Sekedar catatan, komponen lain yang menjadi faktor pembentuk harga gas ini antara lain ialah biaya transportasi dan pemprosesan. Oleh karena itu, pemerintah harus punya patokan harga agar realisasi dilapangan tidak meleset.
Sebelumnya, pemerintah akan memberikan ruang kepada Industri untuk melakukan impor gas. Langkah ini sebagai upaya untuk memperoleh gas dengan harga yang lebih terjangkau. Saat ini harga gas utamanya di Timur Tengah sedang turun dengan rata-rata US$ 3 per MMBTU hingga US$ 3,5 per MMBTU.
Sekretaris Kabinet Pramono Anung mengatakan, bila kebijakan itu dapat diimplementaaikan maka industri bakal dapat harga gas dikisaran US$ 4 per MMBTU. “Diberikan ruang kepada industri untuk bisa impor gas secara langsung dengan harga yang tentunya lebih rendah,” kata Pramono.
Meski diperbolehkan impor, namun dalam proses pembelian gas tidak diperkenankan utuk.menggunakan perantara.
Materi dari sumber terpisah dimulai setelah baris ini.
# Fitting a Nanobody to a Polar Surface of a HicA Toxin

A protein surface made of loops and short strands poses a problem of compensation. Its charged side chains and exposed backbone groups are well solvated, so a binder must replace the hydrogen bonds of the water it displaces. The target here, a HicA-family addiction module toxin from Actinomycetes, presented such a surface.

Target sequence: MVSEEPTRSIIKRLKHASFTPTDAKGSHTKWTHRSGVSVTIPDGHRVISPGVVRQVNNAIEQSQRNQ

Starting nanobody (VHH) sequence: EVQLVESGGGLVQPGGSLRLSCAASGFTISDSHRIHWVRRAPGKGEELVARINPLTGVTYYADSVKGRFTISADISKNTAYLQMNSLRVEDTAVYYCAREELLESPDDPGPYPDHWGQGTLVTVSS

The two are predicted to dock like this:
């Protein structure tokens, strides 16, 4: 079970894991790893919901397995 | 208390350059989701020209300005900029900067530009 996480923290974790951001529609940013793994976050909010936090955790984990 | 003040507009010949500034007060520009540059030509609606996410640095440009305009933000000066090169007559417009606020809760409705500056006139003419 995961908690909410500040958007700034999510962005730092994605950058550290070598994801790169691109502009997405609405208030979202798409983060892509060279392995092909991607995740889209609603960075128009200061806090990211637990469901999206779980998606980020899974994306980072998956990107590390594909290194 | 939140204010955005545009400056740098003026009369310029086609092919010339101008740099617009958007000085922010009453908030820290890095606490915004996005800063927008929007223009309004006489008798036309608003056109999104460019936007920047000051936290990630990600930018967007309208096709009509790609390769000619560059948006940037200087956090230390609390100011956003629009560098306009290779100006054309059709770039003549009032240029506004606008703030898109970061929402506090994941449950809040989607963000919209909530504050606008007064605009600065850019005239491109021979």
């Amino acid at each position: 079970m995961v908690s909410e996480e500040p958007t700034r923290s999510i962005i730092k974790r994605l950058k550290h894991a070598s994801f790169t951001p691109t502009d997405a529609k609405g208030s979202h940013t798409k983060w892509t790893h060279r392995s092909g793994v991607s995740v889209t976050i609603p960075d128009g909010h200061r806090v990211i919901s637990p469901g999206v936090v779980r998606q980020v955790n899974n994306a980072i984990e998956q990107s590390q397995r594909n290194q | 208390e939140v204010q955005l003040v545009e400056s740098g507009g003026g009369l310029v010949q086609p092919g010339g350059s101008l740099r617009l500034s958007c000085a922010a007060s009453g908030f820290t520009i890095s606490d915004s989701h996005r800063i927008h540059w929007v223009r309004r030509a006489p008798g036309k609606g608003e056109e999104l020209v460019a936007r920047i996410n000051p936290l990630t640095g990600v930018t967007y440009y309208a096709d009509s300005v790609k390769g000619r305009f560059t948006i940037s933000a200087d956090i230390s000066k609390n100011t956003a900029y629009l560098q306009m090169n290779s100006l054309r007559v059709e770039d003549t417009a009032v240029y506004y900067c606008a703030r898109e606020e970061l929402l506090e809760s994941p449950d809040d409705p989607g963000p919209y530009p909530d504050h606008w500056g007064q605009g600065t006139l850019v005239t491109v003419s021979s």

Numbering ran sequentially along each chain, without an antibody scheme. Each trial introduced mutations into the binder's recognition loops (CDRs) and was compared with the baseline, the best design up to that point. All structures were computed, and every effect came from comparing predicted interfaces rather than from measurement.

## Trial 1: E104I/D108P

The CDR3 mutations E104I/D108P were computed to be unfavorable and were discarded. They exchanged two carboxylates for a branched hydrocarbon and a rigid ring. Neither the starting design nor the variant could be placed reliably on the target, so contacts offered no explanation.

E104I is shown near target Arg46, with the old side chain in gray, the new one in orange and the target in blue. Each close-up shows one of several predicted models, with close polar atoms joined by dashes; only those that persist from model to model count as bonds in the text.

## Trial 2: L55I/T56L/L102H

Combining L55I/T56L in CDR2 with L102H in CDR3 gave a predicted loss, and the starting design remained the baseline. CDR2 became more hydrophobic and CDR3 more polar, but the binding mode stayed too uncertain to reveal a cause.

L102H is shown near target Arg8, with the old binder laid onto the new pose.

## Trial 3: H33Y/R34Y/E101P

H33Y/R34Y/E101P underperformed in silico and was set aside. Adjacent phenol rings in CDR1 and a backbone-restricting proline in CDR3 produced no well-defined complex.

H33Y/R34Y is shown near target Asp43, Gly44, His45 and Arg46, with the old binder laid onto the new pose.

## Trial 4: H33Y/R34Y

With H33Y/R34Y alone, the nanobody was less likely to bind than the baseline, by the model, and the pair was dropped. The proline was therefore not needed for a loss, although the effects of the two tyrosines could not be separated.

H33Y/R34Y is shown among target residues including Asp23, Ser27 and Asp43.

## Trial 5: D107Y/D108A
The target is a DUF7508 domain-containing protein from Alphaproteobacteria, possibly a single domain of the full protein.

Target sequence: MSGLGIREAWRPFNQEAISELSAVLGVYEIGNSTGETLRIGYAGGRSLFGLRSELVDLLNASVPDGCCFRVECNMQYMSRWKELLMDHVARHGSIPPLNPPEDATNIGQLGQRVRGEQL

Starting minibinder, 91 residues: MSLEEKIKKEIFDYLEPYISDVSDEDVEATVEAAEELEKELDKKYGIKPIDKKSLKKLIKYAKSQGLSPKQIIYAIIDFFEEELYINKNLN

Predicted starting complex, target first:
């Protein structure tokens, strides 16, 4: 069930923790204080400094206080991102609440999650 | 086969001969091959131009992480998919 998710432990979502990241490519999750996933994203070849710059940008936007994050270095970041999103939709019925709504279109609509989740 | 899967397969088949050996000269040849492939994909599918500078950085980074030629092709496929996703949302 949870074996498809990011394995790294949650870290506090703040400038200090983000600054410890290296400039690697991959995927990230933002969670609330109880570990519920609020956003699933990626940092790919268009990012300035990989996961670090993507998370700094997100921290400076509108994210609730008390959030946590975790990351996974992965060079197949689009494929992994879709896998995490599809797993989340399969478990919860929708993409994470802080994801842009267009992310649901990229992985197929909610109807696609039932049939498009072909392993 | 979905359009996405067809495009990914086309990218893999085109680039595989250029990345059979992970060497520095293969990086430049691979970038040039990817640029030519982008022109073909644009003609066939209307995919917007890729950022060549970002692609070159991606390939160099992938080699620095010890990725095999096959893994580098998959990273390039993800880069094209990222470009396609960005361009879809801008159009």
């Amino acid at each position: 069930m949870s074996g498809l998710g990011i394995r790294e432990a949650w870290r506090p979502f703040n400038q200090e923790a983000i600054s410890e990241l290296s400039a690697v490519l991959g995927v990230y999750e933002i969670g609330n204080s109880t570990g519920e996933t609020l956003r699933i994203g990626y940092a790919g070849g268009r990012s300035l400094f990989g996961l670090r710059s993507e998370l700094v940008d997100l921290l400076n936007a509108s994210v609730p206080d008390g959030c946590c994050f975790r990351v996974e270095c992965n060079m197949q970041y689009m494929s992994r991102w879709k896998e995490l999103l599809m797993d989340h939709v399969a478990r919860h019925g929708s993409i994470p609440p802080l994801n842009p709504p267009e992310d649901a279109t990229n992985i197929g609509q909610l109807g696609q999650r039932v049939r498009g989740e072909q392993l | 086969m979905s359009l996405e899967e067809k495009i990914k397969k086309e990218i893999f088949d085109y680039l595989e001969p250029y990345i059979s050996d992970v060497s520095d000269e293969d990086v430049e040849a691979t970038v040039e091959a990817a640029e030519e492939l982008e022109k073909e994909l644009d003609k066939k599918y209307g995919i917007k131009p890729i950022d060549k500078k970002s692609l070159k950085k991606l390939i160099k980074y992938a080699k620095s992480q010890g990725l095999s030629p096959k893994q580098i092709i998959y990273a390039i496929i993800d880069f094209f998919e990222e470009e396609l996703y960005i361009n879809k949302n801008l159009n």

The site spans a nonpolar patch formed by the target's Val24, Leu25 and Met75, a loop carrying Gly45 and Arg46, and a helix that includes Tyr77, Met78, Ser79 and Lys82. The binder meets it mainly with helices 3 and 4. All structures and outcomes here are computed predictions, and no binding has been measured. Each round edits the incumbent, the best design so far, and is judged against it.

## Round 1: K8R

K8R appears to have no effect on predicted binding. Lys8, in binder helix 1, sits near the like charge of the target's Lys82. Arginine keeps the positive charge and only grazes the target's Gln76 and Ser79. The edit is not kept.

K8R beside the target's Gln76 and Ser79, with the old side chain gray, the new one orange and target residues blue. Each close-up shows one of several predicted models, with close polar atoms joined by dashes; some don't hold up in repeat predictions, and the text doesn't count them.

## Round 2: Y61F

Impor gas hanya diberikan untuk industri-industri yang memang memerlukan dan atas izin pemerintah.
Adapun beberapan negara yang telah menawarkan untuk dapat mengekapor gas tersebut antara lain dari Saudi Arabia, Iran dan Qatar. “Negara akan memberikan perintah akan mengawasi proses tersebut tanpa melibatkan pihak ketiga,” kata Pramono.